> [DIRECTIONS FOR THIS TASK]: Copy exactly the lines of the data below that run from the line holding "With Met53Phe, in" through the line holding "The target is", both ends included.

> [DATA SHOWN]:

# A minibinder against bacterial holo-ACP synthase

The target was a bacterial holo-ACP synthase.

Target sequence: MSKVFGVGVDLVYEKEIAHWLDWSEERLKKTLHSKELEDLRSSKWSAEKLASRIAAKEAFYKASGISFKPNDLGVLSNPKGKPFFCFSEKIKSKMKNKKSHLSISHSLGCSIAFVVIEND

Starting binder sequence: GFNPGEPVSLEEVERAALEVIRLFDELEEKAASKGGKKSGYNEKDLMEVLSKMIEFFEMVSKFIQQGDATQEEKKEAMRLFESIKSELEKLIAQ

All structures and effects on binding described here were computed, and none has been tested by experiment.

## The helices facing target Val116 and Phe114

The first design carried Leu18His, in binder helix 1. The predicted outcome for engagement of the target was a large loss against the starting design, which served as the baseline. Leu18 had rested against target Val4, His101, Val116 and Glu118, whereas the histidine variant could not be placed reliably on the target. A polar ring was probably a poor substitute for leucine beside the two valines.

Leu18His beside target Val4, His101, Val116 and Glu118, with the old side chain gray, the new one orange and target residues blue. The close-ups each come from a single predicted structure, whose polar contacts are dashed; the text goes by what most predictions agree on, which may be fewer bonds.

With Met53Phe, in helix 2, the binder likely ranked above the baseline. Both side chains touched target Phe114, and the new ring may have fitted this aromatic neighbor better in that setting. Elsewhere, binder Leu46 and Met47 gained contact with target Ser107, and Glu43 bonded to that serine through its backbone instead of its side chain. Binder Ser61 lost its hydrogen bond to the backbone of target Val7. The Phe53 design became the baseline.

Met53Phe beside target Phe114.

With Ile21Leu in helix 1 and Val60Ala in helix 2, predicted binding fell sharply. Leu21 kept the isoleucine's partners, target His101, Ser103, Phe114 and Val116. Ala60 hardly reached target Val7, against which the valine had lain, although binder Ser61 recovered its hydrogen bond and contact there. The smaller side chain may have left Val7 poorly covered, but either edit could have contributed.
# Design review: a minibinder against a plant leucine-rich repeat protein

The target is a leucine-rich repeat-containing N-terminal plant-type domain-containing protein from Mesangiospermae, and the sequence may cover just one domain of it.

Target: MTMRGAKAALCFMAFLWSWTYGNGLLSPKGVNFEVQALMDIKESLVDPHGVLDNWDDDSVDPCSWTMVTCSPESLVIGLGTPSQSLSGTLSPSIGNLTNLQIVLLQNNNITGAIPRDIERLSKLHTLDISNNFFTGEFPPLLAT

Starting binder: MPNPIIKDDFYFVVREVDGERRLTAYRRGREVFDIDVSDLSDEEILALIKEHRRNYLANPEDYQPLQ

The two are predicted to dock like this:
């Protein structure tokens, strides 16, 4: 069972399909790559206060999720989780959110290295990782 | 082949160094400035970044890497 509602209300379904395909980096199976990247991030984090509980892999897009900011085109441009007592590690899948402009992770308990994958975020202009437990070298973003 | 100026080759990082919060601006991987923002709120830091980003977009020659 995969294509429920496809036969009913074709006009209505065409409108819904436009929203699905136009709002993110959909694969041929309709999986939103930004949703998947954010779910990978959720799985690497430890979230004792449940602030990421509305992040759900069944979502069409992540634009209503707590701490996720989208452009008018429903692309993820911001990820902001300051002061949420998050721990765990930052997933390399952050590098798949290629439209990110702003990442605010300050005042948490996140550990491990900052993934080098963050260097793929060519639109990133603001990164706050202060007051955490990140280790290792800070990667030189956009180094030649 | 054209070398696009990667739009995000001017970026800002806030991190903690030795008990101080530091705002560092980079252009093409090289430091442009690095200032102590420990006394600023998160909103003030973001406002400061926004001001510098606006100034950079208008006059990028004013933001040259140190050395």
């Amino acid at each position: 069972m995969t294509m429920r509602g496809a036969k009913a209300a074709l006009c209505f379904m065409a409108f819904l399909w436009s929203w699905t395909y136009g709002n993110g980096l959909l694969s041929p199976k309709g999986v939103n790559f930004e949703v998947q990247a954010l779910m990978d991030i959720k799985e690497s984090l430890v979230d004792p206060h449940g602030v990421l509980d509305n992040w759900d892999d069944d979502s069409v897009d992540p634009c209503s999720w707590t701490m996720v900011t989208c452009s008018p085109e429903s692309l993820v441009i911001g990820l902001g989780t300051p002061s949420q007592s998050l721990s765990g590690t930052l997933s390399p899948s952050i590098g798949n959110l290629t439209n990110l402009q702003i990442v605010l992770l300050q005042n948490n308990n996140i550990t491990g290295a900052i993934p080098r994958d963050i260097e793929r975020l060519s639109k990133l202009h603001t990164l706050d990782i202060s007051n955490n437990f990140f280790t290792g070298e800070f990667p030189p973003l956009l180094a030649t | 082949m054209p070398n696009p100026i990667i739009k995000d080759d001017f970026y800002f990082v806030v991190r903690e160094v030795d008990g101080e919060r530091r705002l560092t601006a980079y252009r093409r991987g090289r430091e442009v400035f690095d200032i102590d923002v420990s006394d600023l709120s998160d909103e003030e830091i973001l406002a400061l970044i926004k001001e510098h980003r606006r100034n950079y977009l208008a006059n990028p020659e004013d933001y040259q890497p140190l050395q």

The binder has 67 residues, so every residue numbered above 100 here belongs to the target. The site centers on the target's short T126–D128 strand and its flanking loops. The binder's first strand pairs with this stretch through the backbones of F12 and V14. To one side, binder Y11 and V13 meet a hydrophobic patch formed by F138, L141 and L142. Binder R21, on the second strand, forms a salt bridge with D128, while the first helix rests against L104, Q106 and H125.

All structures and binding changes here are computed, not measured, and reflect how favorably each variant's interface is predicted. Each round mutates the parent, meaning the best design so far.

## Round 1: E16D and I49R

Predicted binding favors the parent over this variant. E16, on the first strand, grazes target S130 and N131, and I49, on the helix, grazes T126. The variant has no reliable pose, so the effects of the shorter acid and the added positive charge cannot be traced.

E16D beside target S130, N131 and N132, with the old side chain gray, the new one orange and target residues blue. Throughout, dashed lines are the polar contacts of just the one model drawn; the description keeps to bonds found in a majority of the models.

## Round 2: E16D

> [TASK RESPONSE]:
With Met53Phe, in helix 2, the binder likely ranked above the baseline. Both side chains touched target Phe114, and the new ring may have fitted this aromatic neighbor better in that setting. Elsewhere, binder Leu46 and Met47 gained contact with target Ser107, and Glu43 bonded to that serine through its backbone instead of its side chain. Binder Ser61 lost its hydrogen bond to the backbone of target Val7. The Phe53 design became the baseline.

Met53Phe beside target Phe114.

With Ile21Leu in helix 1 and Val60Ala in helix 2, predicted binding fell sharply. Leu21 kept the isoleucine's partners, target His101, Ser103, Phe114 and Val116. Ala60 hardly reached target Val7, against which the valine had lain, although binder Ser61 recovered its hydrogen bond and contact there. The smaller side chain may have left Val7 poorly covered, but either edit could have contributed.
# Design review: a minibinder against a plant leucine-rich repeat protein

The target is a leucine-rich repeat-containing N-terminal plant-type domain-containing protein from Mesangiospermae, and the sequence may cover just one domain of it.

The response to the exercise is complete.